Оказывается, мы снова вернулись в дом, который стал для меня тюрьмой.
Я никак не реагирую. Откидываюсь на сиденье, желая сгнить в этой машине, лишь бы не входить на территорию, где каждый сантиметр пропитан ядом.
Эмир аккуратно берёт меня на руки. Как-то уж больно бережно. Стоит ощутить на себе эту разницу, из меня просится едкий смешок.
— А что не за волосы? — вырывается из меня. — Потащил бы меня за волосы домой! Тебе же теперь можно обращаться со мной, как вздумается!
— Успокойся! — рявкает он.
— Отпусти меня, я сама пойду!
Эмир нехотя подчиняется.
Он ставит меня на землю, я сильнее закутываюсь в его пиджаке.
Пошатываюсь из стороны в стороны, приближаясь к террасе, где как курицы на насесте прохлаждаются Гюнь и София.
— Что с твоим видом? — ехидно посмеиваясь, произносит София, но становится не до шуток, когда она замечает, что под пиджаком на мне нет ничего. Сразу пазл складывается. Она переводит взгляд с претензией на Эмира. — Эмир… ты же… ты же говорил, что не станешь с ней…
Я останавливаюсь напротив неё, подхожу практически вплотную. То, что я не вижу её перед собой из-за стоявших слёз, не мешает мне высказать ей всё, что накипело…
С этого дня я не стану больше молчать. Я буду идти против правил, пускай даже это будет стоит мне жизни…
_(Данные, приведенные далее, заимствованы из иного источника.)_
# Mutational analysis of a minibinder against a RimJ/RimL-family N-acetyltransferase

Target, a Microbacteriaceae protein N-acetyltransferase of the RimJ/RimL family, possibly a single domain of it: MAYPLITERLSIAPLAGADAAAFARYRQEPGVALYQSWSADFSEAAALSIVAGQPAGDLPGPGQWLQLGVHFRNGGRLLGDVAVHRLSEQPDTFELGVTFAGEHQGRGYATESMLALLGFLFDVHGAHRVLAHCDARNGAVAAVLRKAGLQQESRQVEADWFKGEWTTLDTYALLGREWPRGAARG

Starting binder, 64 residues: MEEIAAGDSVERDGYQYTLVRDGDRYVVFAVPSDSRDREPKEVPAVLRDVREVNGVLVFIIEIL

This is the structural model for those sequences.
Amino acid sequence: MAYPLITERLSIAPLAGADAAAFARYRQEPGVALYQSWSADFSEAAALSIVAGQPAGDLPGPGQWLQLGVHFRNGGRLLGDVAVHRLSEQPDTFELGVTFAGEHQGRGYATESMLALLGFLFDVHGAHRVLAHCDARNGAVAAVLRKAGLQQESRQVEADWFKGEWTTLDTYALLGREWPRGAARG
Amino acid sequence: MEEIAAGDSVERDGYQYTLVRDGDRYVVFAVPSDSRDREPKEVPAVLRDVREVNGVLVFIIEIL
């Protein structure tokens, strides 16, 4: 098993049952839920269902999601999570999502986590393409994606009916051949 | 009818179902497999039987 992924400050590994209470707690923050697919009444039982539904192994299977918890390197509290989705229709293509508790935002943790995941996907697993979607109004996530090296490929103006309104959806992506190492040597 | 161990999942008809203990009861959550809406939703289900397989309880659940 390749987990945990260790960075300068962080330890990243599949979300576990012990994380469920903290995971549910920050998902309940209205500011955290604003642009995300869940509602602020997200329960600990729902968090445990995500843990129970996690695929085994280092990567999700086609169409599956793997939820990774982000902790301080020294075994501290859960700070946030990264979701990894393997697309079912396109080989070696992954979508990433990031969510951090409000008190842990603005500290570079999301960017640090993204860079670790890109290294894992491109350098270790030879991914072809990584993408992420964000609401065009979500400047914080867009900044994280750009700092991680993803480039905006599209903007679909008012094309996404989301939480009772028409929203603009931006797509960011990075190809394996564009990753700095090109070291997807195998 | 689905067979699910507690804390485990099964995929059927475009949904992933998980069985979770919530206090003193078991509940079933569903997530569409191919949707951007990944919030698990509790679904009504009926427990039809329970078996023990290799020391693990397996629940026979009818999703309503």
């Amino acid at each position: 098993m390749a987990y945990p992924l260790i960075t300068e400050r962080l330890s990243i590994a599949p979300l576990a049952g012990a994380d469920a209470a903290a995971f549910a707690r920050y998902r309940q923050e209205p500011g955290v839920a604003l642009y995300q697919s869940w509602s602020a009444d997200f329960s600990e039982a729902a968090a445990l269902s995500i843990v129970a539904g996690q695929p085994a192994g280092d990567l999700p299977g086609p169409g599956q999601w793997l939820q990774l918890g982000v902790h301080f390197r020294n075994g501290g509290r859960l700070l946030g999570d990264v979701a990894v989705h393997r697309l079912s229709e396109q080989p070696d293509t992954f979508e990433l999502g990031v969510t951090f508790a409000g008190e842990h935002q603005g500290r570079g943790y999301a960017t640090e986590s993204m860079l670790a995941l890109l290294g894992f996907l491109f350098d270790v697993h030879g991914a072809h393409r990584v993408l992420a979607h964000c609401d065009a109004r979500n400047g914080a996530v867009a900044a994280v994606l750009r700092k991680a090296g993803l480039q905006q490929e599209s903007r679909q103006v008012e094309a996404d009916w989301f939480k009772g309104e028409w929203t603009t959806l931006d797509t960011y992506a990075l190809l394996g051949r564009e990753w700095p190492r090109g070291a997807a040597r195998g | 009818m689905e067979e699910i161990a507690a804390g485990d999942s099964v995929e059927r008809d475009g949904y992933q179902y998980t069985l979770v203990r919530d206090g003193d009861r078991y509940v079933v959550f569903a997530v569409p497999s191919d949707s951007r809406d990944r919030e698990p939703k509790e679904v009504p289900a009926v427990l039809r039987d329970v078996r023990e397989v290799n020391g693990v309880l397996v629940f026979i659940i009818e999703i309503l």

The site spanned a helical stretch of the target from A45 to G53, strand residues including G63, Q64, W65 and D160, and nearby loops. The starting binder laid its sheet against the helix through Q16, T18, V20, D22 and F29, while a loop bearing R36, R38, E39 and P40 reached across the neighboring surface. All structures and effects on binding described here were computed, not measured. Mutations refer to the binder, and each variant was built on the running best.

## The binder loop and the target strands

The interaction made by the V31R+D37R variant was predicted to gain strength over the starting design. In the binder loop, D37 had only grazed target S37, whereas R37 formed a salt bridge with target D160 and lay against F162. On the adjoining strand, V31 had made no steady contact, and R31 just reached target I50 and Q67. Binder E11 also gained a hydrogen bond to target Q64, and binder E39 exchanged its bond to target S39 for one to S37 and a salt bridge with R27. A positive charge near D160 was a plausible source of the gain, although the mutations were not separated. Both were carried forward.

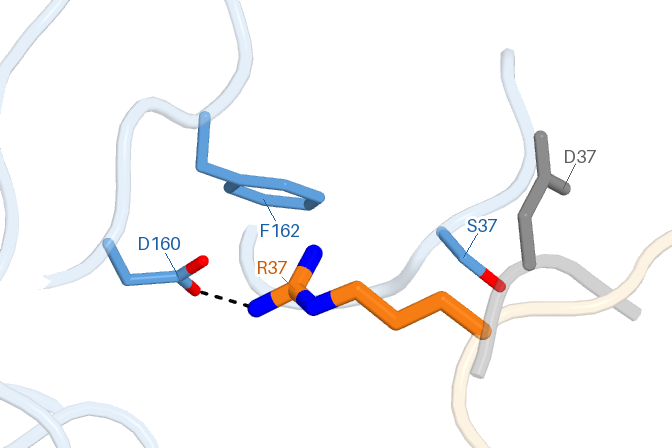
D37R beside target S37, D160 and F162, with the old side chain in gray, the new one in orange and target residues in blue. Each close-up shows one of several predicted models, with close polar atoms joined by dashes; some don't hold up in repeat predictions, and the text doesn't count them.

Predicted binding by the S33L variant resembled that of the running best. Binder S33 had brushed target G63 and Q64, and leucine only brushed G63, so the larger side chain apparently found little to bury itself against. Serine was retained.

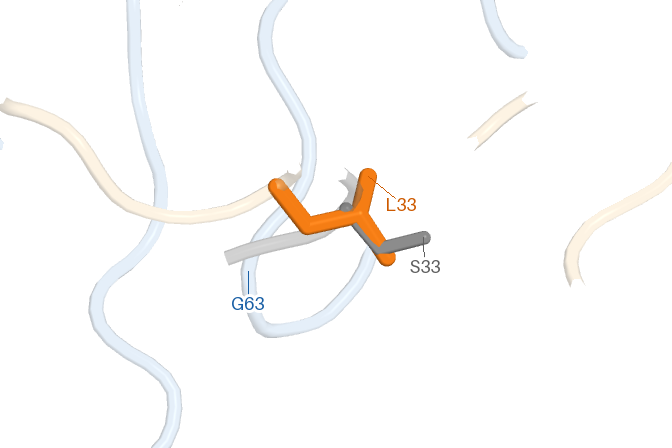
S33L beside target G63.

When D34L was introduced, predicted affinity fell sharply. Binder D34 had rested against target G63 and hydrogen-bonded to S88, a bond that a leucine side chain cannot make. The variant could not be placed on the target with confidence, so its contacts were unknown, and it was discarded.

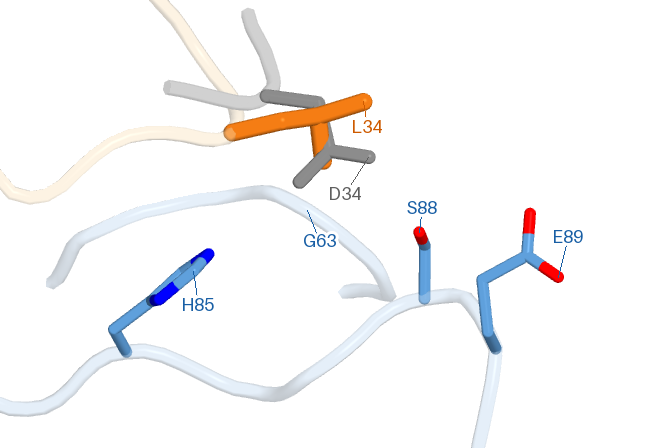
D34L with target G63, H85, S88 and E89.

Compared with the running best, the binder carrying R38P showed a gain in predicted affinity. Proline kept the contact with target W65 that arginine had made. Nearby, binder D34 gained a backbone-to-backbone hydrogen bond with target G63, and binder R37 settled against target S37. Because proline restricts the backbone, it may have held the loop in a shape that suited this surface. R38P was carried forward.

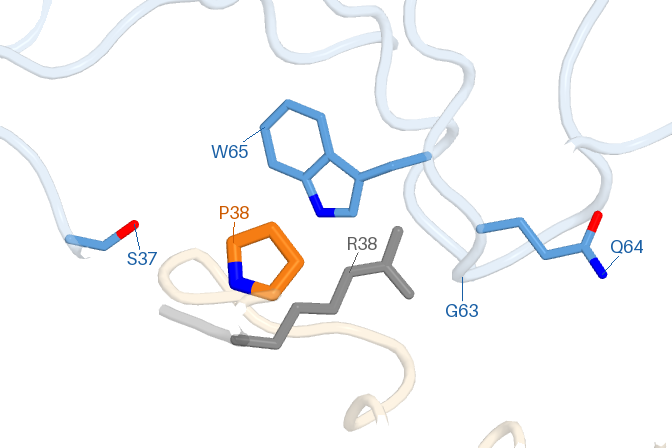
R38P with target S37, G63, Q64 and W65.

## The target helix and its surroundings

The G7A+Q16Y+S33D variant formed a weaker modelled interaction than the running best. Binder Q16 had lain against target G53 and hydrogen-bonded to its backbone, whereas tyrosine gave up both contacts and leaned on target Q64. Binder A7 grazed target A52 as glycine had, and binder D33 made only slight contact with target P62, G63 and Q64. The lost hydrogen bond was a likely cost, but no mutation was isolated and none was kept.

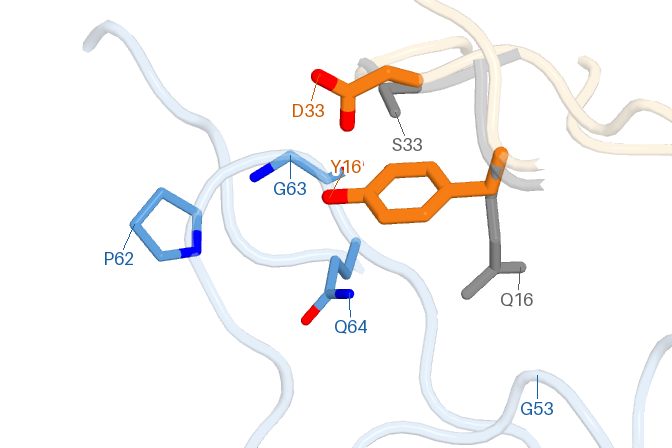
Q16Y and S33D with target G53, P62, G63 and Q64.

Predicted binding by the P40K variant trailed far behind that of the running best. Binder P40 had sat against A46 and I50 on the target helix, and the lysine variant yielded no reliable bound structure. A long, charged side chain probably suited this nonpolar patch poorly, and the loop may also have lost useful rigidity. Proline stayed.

— Я ненавижу тебя! Если ты так его любишь, почему не подаришь этой чертовой семейке наследника? — с каждым моим словом лицо Софии становится всё мрачнее. — Тебе же понравилось кувыркаться с ним! Или у тебя получается только ноги раздвигать и изменять своему законному мужу?! Как после всего у тебя получается смотреть безвинными глазами в глаза Назару? Как?
Моментально получаю от неё звонкую пощёчину и заваливаюсь на газон.
— О чём эта девка говорила? — свирепый голос Каплана сотрясает раскалённый воздух.
Все присутствующие застигнуты врасплох, и только меня появление Каплана заставляет злорадно улыбнуться.